*Task brief:* Read the data below. Then repeat all of it exactly.

Items listed in a dataset:
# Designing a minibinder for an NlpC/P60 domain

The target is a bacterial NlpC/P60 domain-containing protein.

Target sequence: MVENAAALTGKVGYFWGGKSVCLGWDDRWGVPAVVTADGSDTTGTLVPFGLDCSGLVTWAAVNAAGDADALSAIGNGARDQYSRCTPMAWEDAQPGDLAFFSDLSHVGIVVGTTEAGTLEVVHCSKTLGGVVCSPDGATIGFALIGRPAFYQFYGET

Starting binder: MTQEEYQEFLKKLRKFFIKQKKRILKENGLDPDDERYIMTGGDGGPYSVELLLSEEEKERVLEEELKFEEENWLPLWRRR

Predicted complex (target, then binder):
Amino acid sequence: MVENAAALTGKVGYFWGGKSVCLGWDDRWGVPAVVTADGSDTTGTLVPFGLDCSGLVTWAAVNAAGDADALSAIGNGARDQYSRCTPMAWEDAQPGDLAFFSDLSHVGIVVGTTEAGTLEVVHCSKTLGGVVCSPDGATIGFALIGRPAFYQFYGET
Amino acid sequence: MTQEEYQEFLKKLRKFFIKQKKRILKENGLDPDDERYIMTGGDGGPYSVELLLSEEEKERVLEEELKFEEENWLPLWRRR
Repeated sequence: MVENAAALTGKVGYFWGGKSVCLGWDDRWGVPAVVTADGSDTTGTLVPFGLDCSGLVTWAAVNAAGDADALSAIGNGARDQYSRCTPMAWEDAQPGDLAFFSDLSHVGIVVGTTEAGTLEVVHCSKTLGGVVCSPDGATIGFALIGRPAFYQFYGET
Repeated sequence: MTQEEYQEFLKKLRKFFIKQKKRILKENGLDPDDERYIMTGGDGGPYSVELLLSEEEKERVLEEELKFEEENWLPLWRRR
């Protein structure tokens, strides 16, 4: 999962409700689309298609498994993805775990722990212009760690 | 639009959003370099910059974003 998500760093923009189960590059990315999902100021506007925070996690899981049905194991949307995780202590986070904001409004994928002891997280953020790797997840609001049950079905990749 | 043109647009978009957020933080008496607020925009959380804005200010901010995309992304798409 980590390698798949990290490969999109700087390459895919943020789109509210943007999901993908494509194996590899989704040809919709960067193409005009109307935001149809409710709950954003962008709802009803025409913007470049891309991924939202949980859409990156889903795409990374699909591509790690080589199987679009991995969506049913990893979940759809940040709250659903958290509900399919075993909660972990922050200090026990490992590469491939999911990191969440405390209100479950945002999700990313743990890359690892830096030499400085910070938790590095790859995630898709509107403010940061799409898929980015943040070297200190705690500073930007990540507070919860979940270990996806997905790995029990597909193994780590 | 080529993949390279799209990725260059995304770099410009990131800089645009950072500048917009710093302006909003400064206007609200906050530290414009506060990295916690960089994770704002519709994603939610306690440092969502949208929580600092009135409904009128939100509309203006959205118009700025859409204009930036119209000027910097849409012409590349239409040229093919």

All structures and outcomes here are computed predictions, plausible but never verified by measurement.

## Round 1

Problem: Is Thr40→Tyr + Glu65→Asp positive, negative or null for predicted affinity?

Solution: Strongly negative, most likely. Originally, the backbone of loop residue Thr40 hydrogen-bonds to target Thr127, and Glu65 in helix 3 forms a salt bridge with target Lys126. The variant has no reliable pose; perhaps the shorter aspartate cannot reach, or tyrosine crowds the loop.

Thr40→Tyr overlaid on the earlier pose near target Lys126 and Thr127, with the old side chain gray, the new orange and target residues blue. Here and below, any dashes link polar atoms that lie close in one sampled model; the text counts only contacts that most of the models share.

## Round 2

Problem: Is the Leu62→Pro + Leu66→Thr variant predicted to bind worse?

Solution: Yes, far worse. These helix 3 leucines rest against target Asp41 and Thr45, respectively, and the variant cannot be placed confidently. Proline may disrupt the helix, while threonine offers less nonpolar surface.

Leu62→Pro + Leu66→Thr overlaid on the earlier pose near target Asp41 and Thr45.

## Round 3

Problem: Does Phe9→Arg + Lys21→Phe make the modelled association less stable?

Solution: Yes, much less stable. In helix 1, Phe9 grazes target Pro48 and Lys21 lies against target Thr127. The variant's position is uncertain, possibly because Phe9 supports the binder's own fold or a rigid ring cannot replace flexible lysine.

*Your solution:*
# Designing a minibinder for an NlpC/P60 domain

The target is a bacterial NlpC/P60 domain-containing protein.

Target sequence: MVENAAALTGKVGYFWGGKSVCLGWDDRWGVPAVVTADGSDTTGTLVPFGLDCSGLVTWAAVNAAGDADALSAIGNGARDQYSRCTPMAWEDAQPGDLAFFSDLSHVGIVVGTTEAGTLEVVHCSKTLGGVVCSPDGATIGFALIGRPAFYQFYGET

Starting binder: MTQEEYQEFLKKLRKFFIKQKKRILKENGLDPDDERYIMTGGDGGPYSVELLLSEEEKERVLEEELKFEEENWLPLWRRR

Predicted complex (target, then binder):
Amino acid sequence: MVENAAALTGKVGYFWGGKSVCLGWDDRWGVPAVVTADGSDTTGTLVPFGLDCSGLVTWAAVNAAGDADALSAIGNGARDQYSRCTPMAWEDAQPGDLAFFSDLSHVGIVVGTTEAGTLEVVHCSKTLGGVVCSPDGATIGFALIGRPAFYQFYGET
Amino acid sequence: MTQEEYQEFLKKLRKFFIKQKKRILKENGLDPDDERYIMTGGDGGPYSVELLLSEEEKERVLEEELKFEEENWLPLWRRR
Repeated sequence: MVENAAALTGKVGYFWGGKSVCLGWDDRWGVPAVVTADGSDTTGTLVPFGLDCSGLVTWAAVNAAGDADALSAIGNGARDQYSRCTPMAWEDAQPGDLAFFSDLSHVGIVVGTTEAGTLEVVHCSKTLGGVVCSPDGATIGFALIGRPAFYQFYGET
Repeated sequence: MTQEEYQEFLKKLRKFFIKQKKRILKENGLDPDDERYIMTGGDGGPYSVELLLSEEEKERVLEEELKFEEENWLPLWRRR
């Protein structure tokens, strides 16, 4: 999962409700689309298609498994993805775990722990212009760690 | 639009959003370099910059974003 998500760093923009189960590059990315999902100021506007925070996690899981049905194991949307995780202590986070904001409004994928002891997280953020790797997840609001049950079905990749 | 043109647009978009957020933080008496607020925009959380804005200010901010995309992304798409 980590390698798949990290490969999109700087390459895919943020789109509210943007999901993908494509194996590899989704040809919709960067193409005009109307935001149809409710709950954003962008709802009803025409913007470049891309991924939202949980859409990156889903795409990374699909591509790690080589199987679009991995969506049913990893979940759809940040709250659903958290509900399919075993909660972990922050200090026990490992590469491939999911990191969440405390209100479950945002999700990313743990890359690892830096030499400085910070938790590095790859995630898709509107403010940061799409898929980015943040070297200190705690500073930007990540507070919860979940270990996806997905790995029990597909193994780590 | 080529993949390279799209990725260059995304770099410009990131800089645009950072500048917009710093302006909003400064206007609200906050530290414009506060990295916690960089994770704002519709994603939610306690440092969502949208929580600092009135409904009128939100509309203006959205118009700025859409204009930036119209000027910097849409012409590349239409040229093919």

All structures and outcomes here are computed predictions, plausible but never verified by measurement.

## Round 1

Problem: Is Thr40→Tyr + Glu65→Asp positive, negative or null for predicted affinity?

Solution: Strongly negative, most likely. Originally, the backbone of loop residue Thr40 hydrogen-bonds to target Thr127, and Glu65 in helix 3 forms a salt bridge with target Lys126. The variant has no reliable pose; perhaps the shorter aspartate cannot reach, or tyrosine crowds the loop.

Thr40→Tyr overlaid on the earlier pose near target Lys126 and Thr127, with the old side chain gray, the new orange and target residues blue. Here and below, any dashes link polar atoms that lie close in one sampled model; the text counts only contacts that most of the models share.

## Round 2

Problem: Is the Leu62→Pro + Leu66→Thr variant predicted to bind worse?

Solution: Yes, far worse. These helix 3 leucines rest against target Asp41 and Thr45, respectively, and the variant cannot be placed confidently. Proline may disrupt the helix, while threonine offers less nonpolar surface.

Leu62→Pro + Leu66→Thr overlaid on the earlier pose near target Asp41 and Thr45.

## Round 3

Problem: Does Phe9→Arg + Lys21→Phe make the modelled association less stable?

Solution: Yes, much less stable. In helix 1, Phe9 grazes target Pro48 and Lys21 lies against target Thr127. The variant's position is uncertain, possibly because Phe9 supports the binder's own fold or a rigid ring cannot replace flexible lysine.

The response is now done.